Assigned task
Taking the line with "Designer: No, they" as the first and the line with "Interviewer: How do" as the last, set down the lines below exactly, pictures excluded.

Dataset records
###

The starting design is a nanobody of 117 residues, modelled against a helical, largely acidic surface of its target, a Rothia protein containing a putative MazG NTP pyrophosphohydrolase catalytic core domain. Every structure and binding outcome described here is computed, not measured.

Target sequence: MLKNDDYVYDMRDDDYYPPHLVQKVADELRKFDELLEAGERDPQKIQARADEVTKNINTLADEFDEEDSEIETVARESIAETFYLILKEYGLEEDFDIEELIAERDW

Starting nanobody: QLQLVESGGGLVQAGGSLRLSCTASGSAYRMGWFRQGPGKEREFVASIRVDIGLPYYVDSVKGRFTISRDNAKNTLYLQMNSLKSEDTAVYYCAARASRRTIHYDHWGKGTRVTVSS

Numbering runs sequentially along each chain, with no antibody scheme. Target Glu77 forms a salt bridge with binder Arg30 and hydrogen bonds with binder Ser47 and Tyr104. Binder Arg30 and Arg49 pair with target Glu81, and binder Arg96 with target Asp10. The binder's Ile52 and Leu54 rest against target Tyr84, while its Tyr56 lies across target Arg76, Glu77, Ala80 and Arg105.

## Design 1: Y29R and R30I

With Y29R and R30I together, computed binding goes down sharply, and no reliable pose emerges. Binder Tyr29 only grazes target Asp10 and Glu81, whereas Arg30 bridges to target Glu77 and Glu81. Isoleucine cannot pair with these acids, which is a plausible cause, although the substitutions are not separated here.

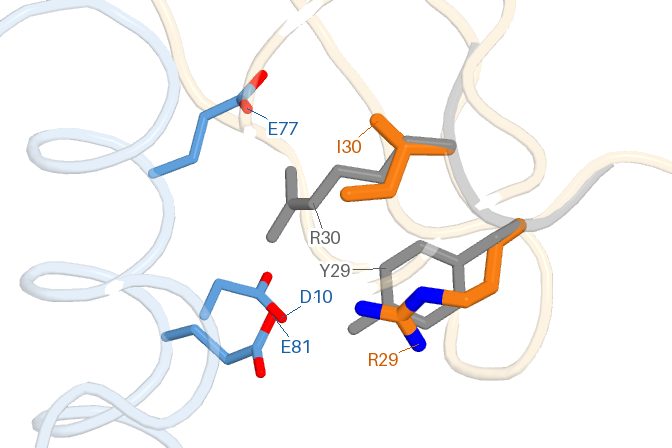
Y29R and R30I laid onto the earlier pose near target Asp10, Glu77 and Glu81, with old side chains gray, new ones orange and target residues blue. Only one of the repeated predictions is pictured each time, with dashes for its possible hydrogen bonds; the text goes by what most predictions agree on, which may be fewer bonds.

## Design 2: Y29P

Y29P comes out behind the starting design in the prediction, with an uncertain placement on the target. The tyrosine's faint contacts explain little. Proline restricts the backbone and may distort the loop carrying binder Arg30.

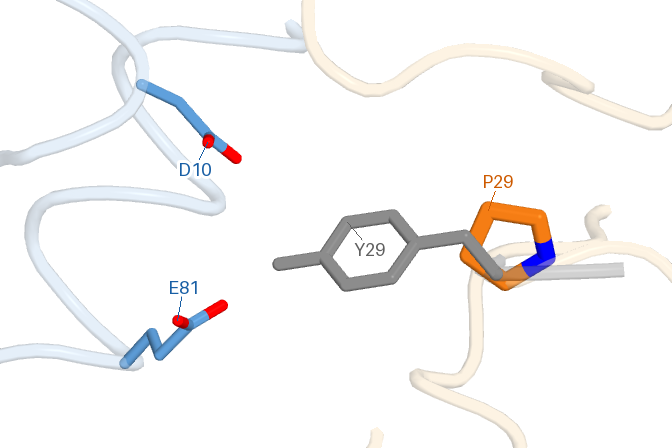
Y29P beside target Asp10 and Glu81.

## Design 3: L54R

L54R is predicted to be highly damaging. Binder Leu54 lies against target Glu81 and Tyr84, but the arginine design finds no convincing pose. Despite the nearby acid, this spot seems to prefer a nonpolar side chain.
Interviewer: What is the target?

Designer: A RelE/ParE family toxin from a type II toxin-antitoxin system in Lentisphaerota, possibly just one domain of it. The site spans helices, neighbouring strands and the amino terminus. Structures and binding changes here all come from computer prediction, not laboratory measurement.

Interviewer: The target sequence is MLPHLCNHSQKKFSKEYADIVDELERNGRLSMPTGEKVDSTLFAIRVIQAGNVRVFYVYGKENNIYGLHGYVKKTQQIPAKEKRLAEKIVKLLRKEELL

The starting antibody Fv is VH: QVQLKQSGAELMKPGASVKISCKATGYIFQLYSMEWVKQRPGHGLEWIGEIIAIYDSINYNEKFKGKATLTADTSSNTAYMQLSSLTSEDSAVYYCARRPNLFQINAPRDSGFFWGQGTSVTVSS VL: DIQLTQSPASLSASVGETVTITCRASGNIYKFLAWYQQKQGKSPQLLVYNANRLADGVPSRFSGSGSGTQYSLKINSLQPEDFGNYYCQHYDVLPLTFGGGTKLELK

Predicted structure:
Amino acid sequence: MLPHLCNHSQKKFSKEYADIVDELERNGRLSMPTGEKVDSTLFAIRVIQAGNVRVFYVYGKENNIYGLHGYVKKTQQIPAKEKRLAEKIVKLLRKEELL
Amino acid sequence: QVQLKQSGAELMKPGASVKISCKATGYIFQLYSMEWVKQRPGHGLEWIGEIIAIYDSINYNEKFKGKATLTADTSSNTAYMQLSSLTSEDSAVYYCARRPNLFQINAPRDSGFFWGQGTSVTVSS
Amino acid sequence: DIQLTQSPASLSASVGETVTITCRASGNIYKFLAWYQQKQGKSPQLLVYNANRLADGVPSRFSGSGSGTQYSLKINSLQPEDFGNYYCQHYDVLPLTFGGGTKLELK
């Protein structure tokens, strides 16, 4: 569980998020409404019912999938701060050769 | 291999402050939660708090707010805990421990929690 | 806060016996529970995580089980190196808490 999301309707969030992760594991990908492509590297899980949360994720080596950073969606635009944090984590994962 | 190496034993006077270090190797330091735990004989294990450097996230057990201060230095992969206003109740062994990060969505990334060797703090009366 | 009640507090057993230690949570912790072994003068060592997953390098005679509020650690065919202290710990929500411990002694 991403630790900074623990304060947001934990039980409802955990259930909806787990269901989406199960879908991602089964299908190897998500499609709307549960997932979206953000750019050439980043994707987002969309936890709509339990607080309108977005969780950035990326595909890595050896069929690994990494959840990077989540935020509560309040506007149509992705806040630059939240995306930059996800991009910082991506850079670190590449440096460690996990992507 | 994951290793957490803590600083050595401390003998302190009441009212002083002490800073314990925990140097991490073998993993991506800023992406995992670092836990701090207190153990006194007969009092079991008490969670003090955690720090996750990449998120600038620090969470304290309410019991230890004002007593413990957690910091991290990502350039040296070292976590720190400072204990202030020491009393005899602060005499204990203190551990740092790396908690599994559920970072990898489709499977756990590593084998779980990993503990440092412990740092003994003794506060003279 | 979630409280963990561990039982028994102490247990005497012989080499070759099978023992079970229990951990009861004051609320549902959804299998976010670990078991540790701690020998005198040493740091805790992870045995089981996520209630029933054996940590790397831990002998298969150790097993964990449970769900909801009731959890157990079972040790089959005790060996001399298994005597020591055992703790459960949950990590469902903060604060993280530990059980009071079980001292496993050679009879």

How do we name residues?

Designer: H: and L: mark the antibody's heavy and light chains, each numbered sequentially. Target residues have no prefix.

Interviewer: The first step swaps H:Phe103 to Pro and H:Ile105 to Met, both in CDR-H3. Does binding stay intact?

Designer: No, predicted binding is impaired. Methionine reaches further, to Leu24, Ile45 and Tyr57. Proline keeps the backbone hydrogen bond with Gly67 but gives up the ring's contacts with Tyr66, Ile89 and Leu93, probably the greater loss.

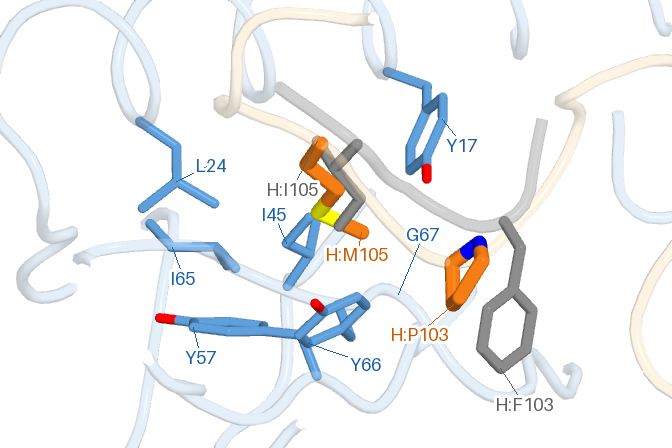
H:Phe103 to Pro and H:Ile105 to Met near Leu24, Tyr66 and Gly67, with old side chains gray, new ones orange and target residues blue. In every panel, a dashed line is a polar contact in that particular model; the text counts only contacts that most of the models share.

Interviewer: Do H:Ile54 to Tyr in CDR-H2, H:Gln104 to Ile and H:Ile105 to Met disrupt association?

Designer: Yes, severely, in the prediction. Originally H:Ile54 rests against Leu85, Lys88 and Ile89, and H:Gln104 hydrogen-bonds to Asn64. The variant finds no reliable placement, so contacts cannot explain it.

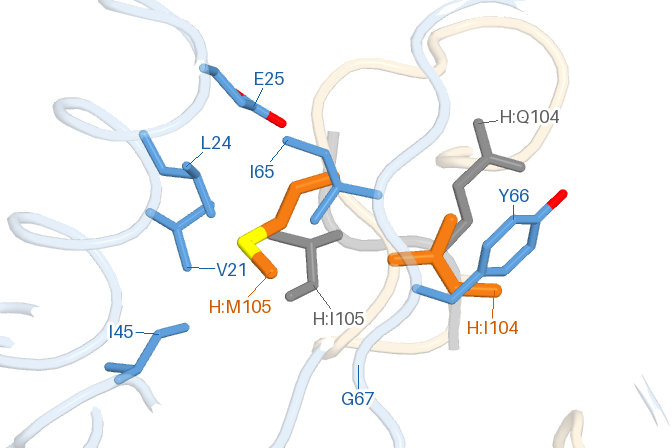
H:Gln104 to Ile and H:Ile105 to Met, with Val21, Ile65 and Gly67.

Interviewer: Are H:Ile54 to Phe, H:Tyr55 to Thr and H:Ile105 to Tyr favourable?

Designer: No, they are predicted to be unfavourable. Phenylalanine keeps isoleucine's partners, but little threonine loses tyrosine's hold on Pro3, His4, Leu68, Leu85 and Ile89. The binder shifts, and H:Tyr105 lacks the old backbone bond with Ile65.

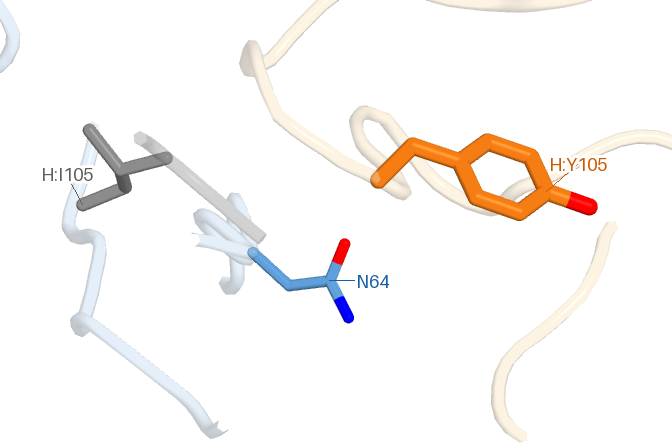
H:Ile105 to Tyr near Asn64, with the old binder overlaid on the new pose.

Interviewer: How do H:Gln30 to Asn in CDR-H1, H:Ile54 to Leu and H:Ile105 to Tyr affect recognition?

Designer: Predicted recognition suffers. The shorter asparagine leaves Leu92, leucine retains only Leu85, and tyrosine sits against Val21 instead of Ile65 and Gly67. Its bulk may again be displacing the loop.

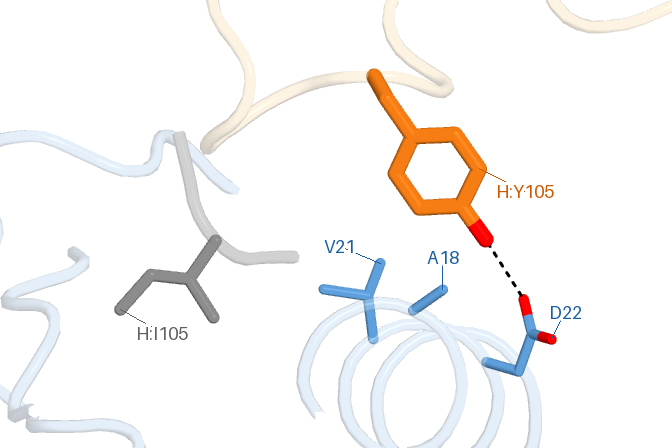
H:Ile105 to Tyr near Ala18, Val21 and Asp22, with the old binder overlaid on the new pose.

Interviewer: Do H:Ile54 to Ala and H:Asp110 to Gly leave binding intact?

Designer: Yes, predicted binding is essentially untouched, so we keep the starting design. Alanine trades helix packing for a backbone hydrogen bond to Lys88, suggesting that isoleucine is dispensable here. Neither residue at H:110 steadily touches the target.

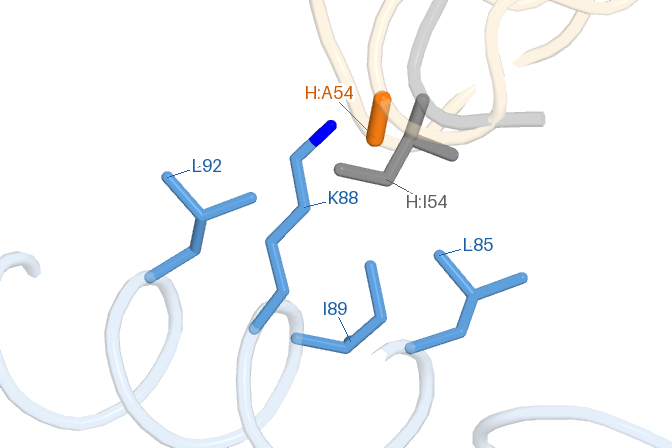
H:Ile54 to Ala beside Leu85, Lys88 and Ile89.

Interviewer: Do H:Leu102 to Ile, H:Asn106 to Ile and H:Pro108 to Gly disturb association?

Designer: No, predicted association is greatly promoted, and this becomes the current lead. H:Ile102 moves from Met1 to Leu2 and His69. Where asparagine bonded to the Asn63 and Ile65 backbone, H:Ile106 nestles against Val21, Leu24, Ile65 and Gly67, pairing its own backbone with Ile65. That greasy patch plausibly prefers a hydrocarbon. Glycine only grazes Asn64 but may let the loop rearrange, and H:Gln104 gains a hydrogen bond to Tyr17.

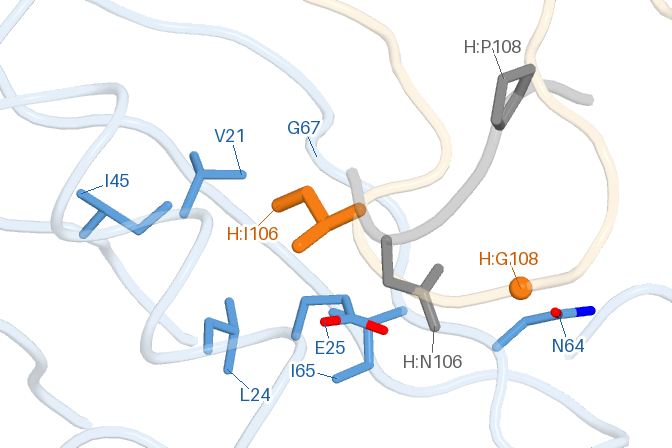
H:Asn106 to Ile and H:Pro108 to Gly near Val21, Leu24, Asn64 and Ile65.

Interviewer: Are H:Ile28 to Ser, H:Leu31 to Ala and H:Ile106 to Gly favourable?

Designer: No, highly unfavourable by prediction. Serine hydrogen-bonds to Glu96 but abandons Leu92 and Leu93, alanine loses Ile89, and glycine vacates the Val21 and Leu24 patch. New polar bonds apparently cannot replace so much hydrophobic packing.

###

Answer
Designer: No, they are predicted to be unfavourable. Phenylalanine keeps isoleucine's partners, but little threonine loses tyrosine's hold on Pro3, His4, Leu68, Leu85 and Ile89. The binder shifts, and H:Tyr105 lacks the old backbone bond with Ile65.

H:Ile105 to Tyr near Asn64, with the old binder overlaid on the new pose.

Interviewer: How do H:Gln30 to Asn in CDR-H1, H:Ile54 to Leu and H:Ile105 to Tyr affect recognition?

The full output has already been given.